Creepy-crawly movie ‘Slithers’ its way into theaters
Mark Bemenderfer | Friday, April 21, 2006
“Slither” is must-see movie for true horror fans. Its success is derived not from the scares it creates, but from the atmosphere it inspires. A simple precursory examination of the movie wouldn’t create very high expectations for the film. At first glance, the plot of space slugs and cannibalistic zombies seems hackneyed at best. However, the film pulls off the absurd premise beautifully, and the audience’s sense of reality is never mocked.
In ‘Slither,’ town beauty Starla, played by Elizabeth Banks, is married to the town rich man, Grant Grant, played by Michael Rooker. Unfortunately, their marriage is less than perfect and after a spurned advance, Grant goes off on the town.
While at a bar, he meets Brenda, played by Brenda James, and they go off into the woods together. While there, they find an asteroid and an alien life form.

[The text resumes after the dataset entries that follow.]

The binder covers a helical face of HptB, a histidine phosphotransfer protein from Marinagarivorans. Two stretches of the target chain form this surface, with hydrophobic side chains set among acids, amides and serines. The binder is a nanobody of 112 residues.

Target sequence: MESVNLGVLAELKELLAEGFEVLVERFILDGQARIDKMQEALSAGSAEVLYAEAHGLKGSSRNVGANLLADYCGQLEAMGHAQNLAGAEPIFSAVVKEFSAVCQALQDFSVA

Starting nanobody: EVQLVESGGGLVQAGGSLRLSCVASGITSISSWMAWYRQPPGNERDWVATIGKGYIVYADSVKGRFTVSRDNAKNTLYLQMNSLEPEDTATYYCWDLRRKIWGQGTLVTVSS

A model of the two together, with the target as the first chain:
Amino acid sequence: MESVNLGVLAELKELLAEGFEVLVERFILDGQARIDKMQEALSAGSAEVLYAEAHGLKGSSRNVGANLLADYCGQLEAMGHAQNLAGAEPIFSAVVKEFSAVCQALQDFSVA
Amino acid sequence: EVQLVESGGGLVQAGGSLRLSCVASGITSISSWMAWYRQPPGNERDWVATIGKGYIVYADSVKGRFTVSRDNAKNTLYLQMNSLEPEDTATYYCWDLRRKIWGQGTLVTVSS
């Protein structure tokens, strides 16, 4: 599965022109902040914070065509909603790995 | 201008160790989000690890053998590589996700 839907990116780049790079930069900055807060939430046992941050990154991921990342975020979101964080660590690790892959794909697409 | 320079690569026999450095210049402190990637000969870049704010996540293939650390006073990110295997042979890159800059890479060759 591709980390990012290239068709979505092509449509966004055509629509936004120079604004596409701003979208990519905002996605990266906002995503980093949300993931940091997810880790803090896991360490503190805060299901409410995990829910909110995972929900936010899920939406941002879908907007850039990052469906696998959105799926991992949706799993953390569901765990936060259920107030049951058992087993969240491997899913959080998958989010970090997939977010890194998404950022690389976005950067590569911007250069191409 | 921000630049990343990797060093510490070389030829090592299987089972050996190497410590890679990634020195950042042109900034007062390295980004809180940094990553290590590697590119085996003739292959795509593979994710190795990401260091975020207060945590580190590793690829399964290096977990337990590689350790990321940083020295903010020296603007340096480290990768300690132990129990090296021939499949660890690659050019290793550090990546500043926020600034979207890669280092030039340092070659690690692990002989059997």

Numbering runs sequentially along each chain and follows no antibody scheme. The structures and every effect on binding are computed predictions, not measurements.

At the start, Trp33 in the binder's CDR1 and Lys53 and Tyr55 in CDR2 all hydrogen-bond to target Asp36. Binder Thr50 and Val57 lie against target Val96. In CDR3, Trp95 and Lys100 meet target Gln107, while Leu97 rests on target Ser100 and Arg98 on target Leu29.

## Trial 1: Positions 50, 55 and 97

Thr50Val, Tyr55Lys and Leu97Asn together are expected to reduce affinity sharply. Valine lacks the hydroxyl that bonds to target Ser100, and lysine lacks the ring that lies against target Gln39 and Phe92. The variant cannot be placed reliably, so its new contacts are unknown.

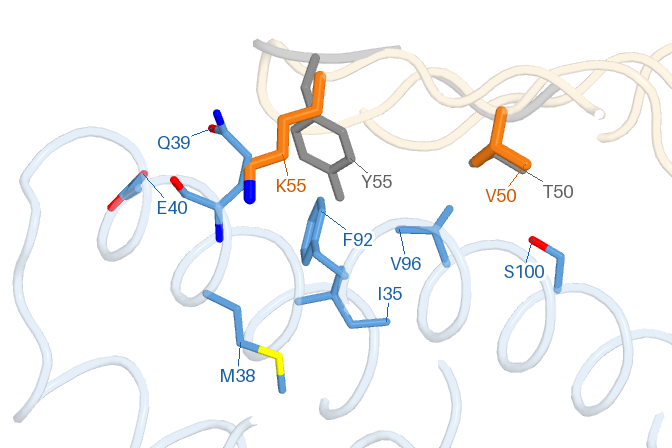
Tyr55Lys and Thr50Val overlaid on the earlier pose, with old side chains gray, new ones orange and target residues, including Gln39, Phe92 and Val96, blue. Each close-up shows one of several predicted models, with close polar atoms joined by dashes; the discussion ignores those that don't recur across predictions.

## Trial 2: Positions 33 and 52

The alien attacks Grant, entering his body, and over the course of the next couple of days, it begins to transform him into something less than human, spelling trouble for the small town of Wheelsy.
Written and directed by James Gunn, “Slither” pulls off the rare feat of being entertaining and engaging from beginning to finish. Whereas many modern horror movies lose their momentum about halfway through, “Slither” steadily builds to its inspired, grossed-out climax.
Part of this can be attributed to veteran screenwriter James Gunn. His screenwriting experience covers everything from the “Dawn of the Dead” remake to the live-action “Scooby Doo” films.
Part of the movie’s success is also derived from the ensemble cast. Comprised of actors such as Nathan Fillion, Elizabeth Banks and the ever-excellent Gregg Henry, “Slither” manages a strong cast of smaller actors that work surprisingly well together. Fillion can be recognized from the television show “Firefly.” He plays Sheriff Bill Pardy, a wise-cracking lawman who harbors a less-than-subtle crush on Starla.
Gregg Henry, an actor notorious for playing the jerk in movies, stays true to form as the arrogant Mayor Jack MacReady. Immediately amusing in his own way, Henry manages to become an incredibly sympathetic character despite the fact that a real-life equivalent would receive an opposite reaction.
Horror and sci-fi fans, the target audience for the film, will be the ones to get the most enjoyment out of it. Essentially an homage to an assortment of movies of both genres, the movie draws from others such as “The Fly,” “Night of the Creeps” and “Invasion of the Body Snatchers.” While it helps to have a wide background in films such as these, “Slither” still proves entertaining for newcomers.
Gory and clever are the best words to describe “Slither.” The sharp dialogue delivered by the cast, and extreme gore found within the film, should appeal to horror and sci-fi fans alike.